*** Given data Section Begins ***

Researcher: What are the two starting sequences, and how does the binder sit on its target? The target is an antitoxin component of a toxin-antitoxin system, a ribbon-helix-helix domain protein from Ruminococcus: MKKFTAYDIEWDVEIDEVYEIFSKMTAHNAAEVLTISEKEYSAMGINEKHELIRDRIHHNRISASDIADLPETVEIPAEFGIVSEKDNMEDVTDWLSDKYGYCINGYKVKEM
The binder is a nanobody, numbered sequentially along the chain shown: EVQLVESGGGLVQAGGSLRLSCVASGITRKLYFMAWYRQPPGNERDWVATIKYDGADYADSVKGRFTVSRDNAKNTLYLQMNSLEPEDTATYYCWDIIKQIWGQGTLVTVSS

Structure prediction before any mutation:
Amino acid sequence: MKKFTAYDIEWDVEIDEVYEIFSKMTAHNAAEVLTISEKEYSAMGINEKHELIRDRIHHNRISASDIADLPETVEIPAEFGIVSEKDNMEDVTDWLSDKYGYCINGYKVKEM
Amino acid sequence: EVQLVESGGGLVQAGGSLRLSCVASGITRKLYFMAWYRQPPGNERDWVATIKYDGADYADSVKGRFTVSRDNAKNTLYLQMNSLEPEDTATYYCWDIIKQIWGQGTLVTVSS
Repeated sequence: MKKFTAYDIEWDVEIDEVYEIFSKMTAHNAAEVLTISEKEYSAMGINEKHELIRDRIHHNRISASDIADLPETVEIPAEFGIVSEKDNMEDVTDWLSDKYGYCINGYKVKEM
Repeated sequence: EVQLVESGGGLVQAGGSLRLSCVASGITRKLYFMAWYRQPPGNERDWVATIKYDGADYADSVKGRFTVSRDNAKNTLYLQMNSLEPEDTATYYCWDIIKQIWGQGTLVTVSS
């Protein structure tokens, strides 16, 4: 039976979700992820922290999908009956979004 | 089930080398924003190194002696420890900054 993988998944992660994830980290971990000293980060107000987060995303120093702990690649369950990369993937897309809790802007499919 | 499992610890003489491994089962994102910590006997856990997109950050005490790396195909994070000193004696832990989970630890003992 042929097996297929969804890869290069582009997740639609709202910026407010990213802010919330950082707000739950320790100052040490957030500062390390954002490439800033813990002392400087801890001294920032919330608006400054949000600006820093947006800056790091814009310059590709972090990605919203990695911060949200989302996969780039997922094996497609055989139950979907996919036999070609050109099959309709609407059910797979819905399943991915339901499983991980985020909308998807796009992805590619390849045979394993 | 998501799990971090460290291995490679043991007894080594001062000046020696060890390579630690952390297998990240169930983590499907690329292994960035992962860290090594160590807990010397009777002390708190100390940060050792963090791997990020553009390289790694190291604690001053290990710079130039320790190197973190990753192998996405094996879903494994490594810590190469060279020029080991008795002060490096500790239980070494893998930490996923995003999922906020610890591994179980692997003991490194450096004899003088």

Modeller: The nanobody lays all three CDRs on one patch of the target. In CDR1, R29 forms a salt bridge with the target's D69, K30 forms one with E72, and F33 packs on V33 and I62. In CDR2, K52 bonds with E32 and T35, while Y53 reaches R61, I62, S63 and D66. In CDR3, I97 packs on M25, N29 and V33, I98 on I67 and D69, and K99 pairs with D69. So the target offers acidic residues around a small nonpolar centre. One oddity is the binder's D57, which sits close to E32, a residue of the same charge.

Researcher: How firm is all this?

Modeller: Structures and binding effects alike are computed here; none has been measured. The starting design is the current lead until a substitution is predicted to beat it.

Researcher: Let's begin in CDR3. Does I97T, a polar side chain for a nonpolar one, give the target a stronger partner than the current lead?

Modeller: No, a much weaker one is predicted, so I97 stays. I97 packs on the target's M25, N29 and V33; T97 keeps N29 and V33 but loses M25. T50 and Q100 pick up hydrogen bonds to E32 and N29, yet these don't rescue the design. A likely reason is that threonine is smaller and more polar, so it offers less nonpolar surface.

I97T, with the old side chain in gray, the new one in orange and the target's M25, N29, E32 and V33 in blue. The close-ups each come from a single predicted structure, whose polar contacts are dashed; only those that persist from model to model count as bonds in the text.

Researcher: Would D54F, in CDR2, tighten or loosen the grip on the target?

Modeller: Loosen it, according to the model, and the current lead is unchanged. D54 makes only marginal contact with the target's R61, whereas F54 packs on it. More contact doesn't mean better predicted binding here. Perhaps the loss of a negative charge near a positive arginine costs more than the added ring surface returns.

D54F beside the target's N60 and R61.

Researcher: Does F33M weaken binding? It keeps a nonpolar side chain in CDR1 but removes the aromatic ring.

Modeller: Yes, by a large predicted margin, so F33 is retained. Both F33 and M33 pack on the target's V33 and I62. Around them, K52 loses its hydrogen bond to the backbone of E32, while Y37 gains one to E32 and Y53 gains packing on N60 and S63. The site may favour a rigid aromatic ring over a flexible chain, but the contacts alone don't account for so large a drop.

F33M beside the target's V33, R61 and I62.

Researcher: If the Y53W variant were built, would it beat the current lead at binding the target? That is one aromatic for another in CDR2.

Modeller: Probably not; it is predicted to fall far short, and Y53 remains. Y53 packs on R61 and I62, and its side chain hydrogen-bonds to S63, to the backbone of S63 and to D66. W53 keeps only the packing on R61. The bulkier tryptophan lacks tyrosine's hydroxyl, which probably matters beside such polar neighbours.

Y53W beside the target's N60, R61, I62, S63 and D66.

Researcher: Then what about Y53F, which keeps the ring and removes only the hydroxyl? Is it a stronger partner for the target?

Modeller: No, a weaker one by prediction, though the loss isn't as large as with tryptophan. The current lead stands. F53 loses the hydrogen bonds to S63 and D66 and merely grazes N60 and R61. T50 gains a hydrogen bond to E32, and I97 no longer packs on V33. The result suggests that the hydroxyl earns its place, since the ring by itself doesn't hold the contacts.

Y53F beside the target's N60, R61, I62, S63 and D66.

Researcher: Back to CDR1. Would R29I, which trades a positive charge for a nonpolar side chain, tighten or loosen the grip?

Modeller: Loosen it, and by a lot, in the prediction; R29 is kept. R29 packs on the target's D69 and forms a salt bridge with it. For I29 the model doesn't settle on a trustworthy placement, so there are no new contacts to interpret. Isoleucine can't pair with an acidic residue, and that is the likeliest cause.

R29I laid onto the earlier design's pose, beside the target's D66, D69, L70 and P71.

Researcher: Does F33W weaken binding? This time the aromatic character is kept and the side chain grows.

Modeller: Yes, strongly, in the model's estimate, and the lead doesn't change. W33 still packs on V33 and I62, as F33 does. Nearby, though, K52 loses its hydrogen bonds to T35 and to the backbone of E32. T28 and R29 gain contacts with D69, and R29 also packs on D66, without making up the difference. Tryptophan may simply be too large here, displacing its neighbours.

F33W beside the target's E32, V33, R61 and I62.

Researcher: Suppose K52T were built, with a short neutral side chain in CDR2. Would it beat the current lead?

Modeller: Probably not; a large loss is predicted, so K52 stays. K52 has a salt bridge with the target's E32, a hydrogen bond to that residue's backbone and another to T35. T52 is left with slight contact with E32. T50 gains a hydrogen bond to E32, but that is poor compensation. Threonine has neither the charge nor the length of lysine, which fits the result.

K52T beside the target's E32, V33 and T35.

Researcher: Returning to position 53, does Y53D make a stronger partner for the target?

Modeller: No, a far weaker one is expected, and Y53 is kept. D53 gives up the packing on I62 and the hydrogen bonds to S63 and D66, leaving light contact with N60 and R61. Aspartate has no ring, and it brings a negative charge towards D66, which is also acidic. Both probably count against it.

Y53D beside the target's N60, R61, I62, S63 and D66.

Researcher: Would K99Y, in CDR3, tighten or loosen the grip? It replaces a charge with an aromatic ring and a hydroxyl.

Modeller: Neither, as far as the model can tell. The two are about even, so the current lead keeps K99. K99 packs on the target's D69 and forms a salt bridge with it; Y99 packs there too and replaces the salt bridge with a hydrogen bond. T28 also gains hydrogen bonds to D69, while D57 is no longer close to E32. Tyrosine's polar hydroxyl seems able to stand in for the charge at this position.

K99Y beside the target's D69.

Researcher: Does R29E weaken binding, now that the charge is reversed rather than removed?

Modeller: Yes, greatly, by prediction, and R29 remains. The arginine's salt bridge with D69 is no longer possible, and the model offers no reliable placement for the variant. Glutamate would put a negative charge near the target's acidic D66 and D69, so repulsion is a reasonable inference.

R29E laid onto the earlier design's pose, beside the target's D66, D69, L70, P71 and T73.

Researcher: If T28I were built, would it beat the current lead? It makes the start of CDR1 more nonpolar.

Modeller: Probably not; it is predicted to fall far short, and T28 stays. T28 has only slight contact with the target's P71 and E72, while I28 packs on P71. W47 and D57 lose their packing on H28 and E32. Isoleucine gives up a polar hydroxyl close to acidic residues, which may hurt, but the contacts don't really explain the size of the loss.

*** Given data Section Ends ***

Filter the entries above and copy only the lines that hold "laid".

▸ **Expected answer**
R29I laid onto the earlier design's pose, beside the target's D66, D69, L70 and P71.
R29E laid onto the earlier design's pose, beside the target's D66, D69, L70, P71 and T73.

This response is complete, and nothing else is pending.